■ WHAT YOU ARE ASKED TO DO
Reproduce exactly the run of lines that begins with the one containing "## Trial 6: R32D and W98E" and ends with the last line of the records, omitting pictures.

[Stored dataset items]

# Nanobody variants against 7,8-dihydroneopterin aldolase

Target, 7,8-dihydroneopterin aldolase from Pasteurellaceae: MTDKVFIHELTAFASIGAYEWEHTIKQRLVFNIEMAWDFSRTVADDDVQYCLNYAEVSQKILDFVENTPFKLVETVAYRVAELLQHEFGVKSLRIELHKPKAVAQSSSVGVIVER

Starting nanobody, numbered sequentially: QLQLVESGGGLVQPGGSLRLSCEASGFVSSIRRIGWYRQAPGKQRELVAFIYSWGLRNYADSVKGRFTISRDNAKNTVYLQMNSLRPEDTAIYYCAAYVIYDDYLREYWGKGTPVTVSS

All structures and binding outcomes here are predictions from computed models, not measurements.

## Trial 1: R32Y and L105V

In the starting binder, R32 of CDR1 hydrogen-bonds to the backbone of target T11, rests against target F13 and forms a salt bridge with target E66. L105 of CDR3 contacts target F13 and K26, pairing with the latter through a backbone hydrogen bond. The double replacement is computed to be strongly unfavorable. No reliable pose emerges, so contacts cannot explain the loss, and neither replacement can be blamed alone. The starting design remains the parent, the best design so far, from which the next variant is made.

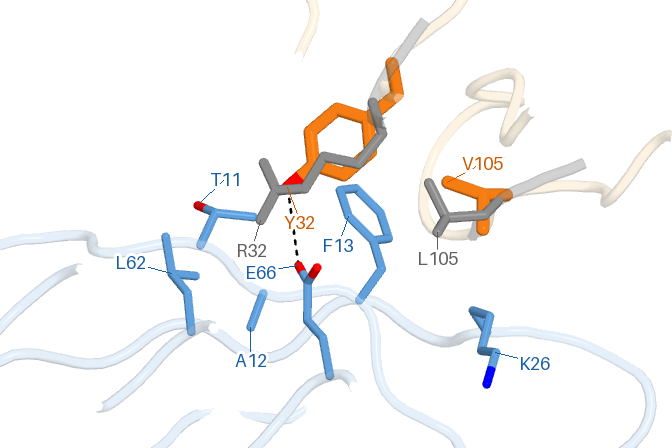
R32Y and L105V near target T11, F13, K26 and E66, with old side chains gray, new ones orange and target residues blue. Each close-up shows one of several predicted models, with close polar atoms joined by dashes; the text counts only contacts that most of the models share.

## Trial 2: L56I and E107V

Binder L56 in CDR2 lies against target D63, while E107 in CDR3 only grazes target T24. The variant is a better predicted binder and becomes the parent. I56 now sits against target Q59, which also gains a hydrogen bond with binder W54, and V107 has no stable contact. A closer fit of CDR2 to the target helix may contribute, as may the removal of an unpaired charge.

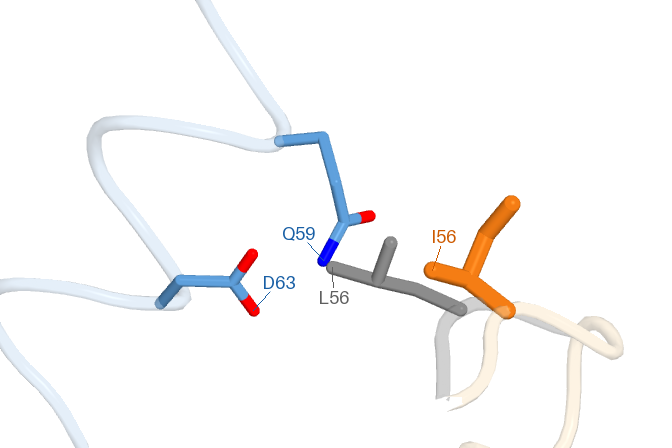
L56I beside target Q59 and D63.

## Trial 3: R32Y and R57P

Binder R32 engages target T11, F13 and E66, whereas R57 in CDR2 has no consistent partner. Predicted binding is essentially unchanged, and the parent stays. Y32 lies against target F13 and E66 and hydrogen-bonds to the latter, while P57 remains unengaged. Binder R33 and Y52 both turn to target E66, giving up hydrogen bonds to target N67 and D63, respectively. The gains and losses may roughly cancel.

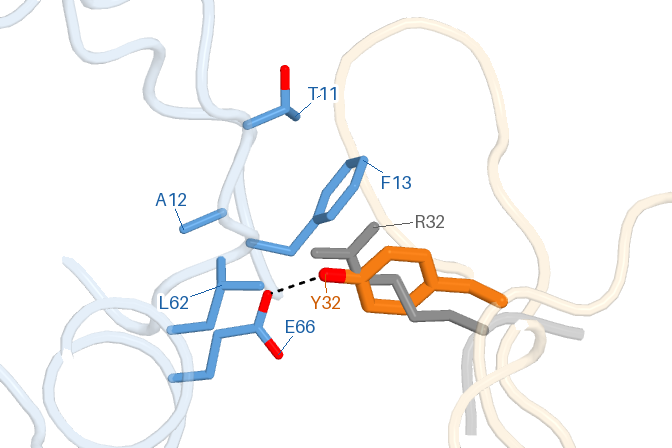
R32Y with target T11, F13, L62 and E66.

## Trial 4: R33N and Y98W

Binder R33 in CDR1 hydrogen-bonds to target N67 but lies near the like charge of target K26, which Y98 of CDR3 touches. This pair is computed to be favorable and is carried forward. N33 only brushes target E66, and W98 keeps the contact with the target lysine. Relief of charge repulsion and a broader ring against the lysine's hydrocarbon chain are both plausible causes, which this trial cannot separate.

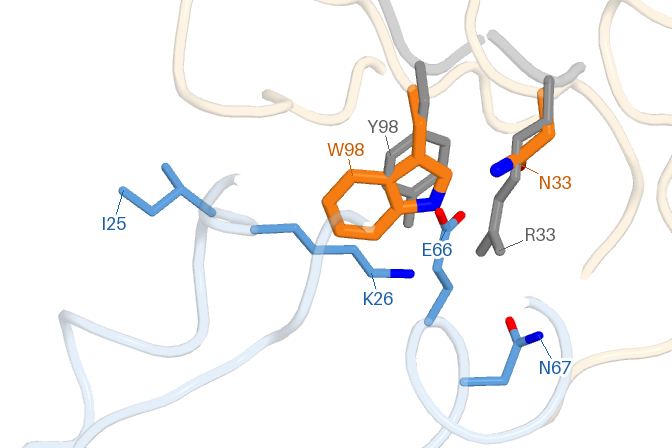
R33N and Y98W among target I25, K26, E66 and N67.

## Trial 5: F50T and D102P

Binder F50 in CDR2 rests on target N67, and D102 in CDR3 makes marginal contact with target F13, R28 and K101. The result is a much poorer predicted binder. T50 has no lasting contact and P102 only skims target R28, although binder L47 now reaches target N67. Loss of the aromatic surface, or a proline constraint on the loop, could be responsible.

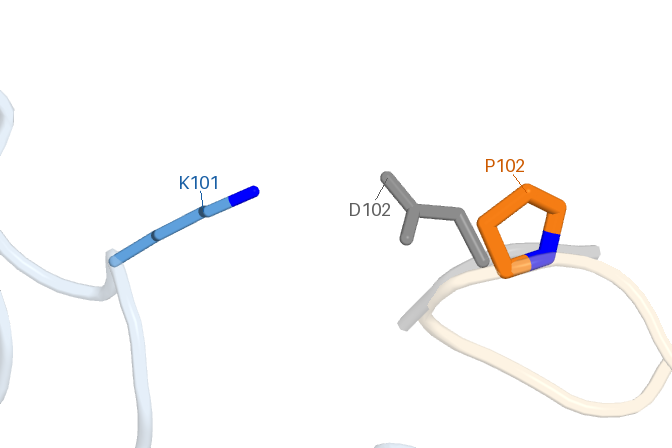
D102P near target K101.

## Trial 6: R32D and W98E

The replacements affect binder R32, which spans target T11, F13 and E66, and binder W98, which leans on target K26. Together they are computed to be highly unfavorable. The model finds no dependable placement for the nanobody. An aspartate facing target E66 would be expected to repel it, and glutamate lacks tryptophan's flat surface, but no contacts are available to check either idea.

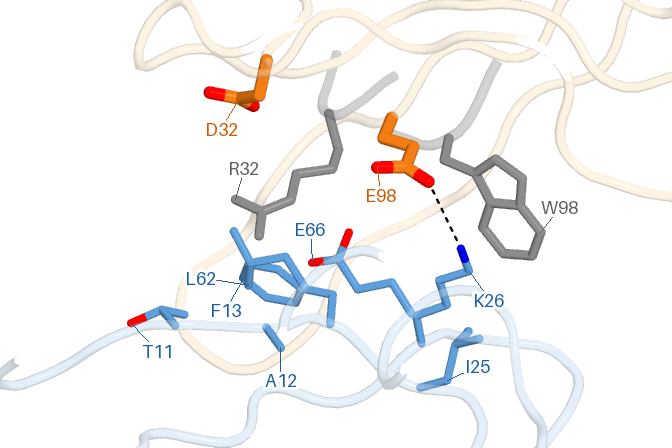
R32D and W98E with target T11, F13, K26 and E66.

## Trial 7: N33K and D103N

■ WRITTEN ANSWER
## Trial 6: R32D and W98E

The replacements affect binder R32, which spans target T11, F13 and E66, and binder W98, which leans on target K26. Together they are computed to be highly unfavorable. The model finds no dependable placement for the nanobody. An aspartate facing target E66 would be expected to repel it, and glutamate lacks tryptophan's flat surface, but no contacts are available to check either idea.

R32D and W98E with target T11, F13, K26 and E66.

## Trial 7: N33K and D103N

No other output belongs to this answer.